A vertex x_{i} of a simple polygon P is a principal vertex if the diagonal [x_{(i − 1)}, x_{(i + 1)}] intersects the boundary of P only at x_{(i − 1)} and x_{(i + 1)}. There are two types of principal vertices: ears and mouths.
- A principal vertex x_{i} of a simple polygon P is called an ear if the diagonal [x_{(i − 1)}, x_{(i + 1)}] that bridges x_{i} lies entirely in P. (see also convex polygon) According to the two ears theorem, every simple polygon has at least two ears.
- A principal vertex x_{i} of a simple polygon P is called a mouth if the diagonal [x_{(i − 1)}, x_{(i + 1)}] lies outside the boundary of P.

===Of a plane tiling===
A vertex of a plane tiling or tessellation is a point where three or more tiles meet; generally, but not always, the tiles of a tessellation are polygons and the vertices of the tessellation are also vertices of its tiles. More generally, a tessellation can be viewed as a kind of topological cell complex, as can the faces of a polyhedron or polytope; the vertices of other kinds of complexes such as simplicial complexes are its zero-dimensional faces.
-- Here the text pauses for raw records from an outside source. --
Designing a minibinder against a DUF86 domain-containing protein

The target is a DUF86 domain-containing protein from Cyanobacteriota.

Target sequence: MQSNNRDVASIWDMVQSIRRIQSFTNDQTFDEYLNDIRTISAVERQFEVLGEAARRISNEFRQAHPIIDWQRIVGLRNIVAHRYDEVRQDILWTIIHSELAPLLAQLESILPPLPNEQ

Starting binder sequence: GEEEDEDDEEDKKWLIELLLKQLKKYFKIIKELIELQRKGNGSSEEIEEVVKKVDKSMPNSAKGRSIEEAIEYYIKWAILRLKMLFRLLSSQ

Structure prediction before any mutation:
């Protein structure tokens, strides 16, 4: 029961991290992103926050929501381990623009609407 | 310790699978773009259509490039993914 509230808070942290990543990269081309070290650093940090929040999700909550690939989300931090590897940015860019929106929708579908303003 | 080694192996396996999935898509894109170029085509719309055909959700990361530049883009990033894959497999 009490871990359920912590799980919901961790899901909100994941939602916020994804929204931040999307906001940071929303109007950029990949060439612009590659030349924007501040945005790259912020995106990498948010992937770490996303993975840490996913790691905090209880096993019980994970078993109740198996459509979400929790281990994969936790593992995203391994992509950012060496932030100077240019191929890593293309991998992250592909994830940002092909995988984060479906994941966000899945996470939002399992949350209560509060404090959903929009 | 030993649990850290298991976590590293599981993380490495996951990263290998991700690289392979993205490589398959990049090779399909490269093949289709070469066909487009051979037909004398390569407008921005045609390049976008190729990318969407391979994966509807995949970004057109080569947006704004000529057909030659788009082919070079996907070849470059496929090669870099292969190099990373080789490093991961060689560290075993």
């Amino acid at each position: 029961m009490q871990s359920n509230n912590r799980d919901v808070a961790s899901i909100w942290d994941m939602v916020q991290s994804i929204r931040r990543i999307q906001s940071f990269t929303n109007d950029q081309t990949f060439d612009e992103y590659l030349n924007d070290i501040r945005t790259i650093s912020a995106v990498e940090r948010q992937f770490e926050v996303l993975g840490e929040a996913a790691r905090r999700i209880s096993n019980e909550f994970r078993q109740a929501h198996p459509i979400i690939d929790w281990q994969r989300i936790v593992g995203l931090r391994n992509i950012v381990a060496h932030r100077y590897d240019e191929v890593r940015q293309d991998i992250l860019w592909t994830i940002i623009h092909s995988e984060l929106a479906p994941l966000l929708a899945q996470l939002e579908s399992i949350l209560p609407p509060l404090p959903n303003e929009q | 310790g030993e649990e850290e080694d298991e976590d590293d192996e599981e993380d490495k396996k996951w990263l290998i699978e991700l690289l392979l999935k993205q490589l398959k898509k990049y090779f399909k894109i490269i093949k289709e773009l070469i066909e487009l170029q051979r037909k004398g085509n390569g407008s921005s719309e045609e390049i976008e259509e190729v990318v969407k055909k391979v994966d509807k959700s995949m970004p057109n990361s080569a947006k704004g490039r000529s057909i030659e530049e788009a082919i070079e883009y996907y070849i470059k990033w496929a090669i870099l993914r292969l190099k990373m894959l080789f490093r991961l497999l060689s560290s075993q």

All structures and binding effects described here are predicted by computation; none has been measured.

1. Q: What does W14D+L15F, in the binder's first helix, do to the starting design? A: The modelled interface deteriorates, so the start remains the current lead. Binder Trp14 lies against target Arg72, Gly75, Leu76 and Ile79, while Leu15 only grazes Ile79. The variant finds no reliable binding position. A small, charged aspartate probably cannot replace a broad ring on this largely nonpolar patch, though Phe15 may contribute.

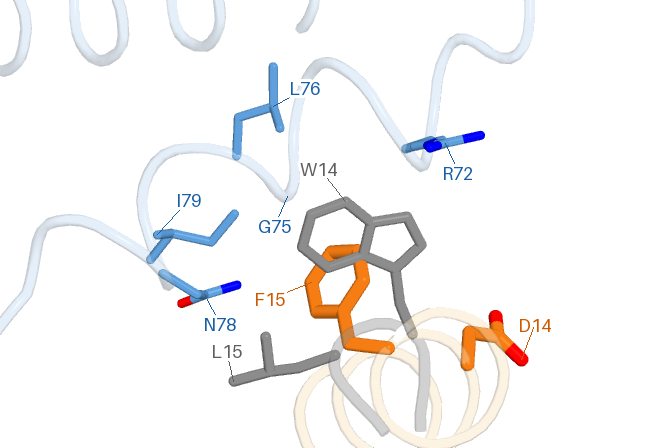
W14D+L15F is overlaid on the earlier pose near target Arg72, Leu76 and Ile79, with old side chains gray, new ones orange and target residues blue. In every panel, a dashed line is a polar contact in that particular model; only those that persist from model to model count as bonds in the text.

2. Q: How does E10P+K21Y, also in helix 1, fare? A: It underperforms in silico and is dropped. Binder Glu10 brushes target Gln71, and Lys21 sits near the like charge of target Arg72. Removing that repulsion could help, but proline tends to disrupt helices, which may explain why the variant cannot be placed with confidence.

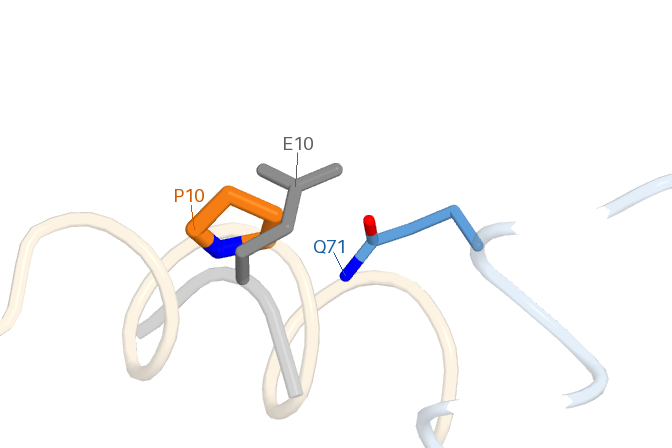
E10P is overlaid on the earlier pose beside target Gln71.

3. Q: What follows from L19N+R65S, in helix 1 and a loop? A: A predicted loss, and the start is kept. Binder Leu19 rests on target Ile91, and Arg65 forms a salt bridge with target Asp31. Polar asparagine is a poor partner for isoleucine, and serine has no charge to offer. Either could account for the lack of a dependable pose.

==Number of vertices of a polyhedron==

Any convex polyhedron's surface has Euler characteristic

$V - E + F = 2,$

where V is the number of vertices, E is the number of edges, and F is the number of faces. This equation is known as Euler's polyhedron formula. Thus the number of vertices is 2 more than the excess of the number of edges over the number of faces. For example, since a cube has 12 edges and 6 faces, the formula implies that it has eight vertices.

==Vertices in computer graphics==

In computer graphics, objects are often represented as triangulated polyhedra in which the object vertices are associated not only with three spatial coordinates but also with other graphical information necessary to render the object correctly, such as colors, reflectance properties, textures, and surface normal. These properties are used in rendering by a vertex shader, part of the vertex pipeline.